Keefe swears he grew the thing so he could look like an old Irish grandfather when photographed holding his first grandson, Patrick, which qualifies as a portent if you’re into that sort of thing.
Enter the O’Dohertys, Tim and wife Sam, whose surname adorns their popular Irish Pub & Grill in downtown Spokane. Taking note of Keefe’s hirsuteness, they asked if he’d be willing to help jazz up the 2013 St. Patrick’s Day rush by impersonating the blessed guy Himself.
“Never disappoint the man who mixes your drinks,” quips Keefe of his acquiescence. Not to mention that Keefe already owed the O’Dohertys—big time. Tim, in particular, has allowed his pub to become the home dugout for The Eddie Gaedel Society, the offbeat organization Keefe dreamed up to commemorate a 3-foot-7 actor who once came to bat in a major league baseball game. (Really. Look it up.)
The O’Dohertys, however, had no clue that they had unleashed a force of manic magnitude. Hah! None of us did.

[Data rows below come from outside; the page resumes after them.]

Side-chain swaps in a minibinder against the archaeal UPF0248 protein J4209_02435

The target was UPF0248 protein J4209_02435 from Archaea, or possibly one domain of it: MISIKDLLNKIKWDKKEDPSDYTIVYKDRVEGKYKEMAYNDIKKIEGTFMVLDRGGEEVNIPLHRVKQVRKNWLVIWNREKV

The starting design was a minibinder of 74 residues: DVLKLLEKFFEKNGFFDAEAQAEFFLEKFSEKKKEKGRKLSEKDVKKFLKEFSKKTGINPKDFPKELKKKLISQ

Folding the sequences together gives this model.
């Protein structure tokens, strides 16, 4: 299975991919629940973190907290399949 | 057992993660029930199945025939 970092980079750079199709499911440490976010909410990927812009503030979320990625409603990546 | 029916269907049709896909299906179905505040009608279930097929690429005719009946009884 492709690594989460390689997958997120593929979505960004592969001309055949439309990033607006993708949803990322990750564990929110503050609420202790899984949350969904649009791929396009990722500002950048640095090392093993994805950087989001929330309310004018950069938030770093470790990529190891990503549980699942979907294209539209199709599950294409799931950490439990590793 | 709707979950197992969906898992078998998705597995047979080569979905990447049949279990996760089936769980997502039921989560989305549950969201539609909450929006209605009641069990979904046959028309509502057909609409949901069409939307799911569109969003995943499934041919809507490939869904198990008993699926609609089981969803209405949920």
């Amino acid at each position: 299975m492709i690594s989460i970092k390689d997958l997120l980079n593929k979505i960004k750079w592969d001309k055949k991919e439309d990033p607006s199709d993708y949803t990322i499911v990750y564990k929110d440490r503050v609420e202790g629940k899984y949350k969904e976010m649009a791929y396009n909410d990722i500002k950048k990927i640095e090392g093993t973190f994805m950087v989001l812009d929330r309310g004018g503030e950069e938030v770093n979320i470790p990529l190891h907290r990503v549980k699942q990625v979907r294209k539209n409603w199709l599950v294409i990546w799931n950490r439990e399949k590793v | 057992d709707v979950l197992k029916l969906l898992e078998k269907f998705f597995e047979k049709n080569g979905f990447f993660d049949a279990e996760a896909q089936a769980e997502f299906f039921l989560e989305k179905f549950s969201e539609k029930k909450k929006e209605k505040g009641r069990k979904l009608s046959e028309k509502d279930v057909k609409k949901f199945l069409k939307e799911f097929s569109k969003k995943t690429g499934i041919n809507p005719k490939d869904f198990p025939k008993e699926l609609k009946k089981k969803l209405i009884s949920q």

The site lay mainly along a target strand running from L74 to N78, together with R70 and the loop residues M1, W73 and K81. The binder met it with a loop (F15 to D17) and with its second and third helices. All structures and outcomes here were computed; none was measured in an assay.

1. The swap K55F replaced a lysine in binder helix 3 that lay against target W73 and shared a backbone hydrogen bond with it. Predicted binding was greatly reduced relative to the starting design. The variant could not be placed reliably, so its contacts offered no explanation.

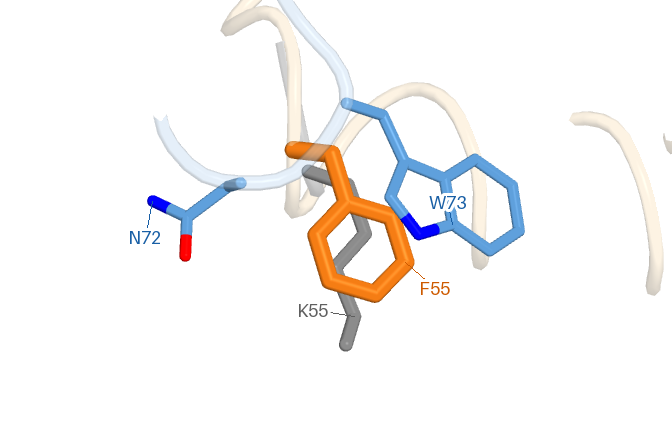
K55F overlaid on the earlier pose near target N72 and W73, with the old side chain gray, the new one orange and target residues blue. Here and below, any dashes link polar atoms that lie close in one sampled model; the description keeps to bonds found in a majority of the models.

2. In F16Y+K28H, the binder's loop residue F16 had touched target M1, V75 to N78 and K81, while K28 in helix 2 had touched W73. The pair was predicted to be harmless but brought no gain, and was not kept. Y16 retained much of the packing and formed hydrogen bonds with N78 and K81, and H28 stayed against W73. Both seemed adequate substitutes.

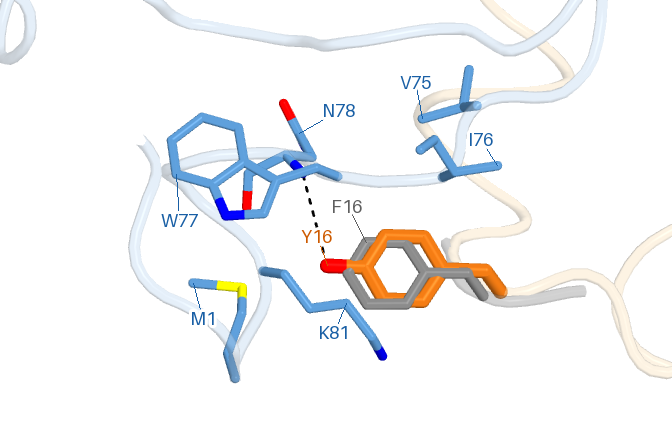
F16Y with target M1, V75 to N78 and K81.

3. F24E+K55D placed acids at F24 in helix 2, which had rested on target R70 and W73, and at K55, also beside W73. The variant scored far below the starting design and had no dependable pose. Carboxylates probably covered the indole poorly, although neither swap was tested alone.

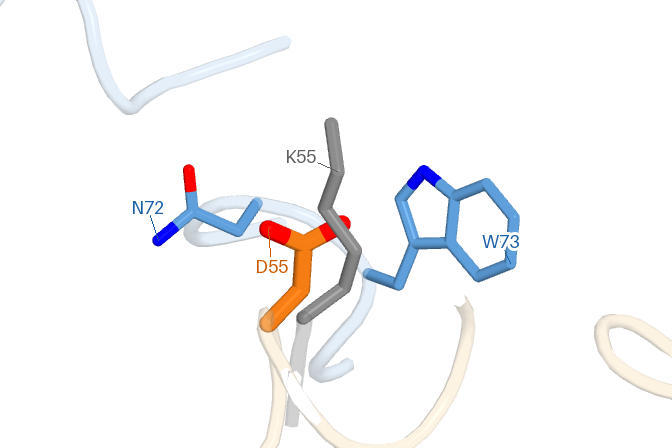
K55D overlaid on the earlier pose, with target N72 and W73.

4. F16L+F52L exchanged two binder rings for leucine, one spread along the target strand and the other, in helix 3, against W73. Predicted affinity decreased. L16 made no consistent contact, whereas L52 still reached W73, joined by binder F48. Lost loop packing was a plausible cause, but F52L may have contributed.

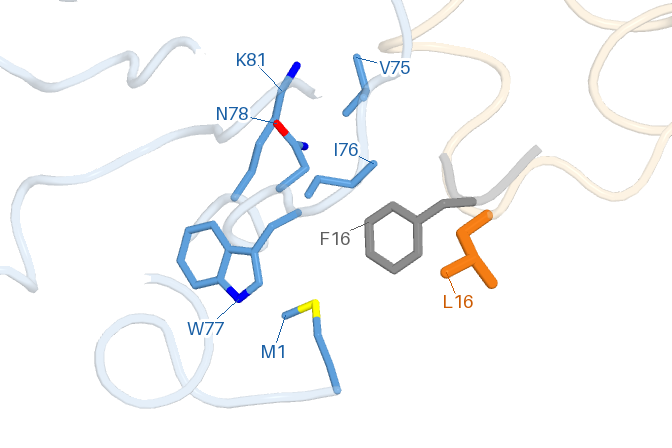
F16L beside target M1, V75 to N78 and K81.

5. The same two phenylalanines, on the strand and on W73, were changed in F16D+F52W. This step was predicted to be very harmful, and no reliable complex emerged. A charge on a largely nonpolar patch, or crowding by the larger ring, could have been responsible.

Six years later, 70-year-old Keefe has honed his holy transmogrification into a hyperactive tour de farce. Garbed in authentic green-and-gold vestments (“Bought ‘em on eBay from the defrocked priest store.”), Keefe glad-hands strangers, poses for selfies and gives away custom prayer cards and fliers all bearing his inspirational visage.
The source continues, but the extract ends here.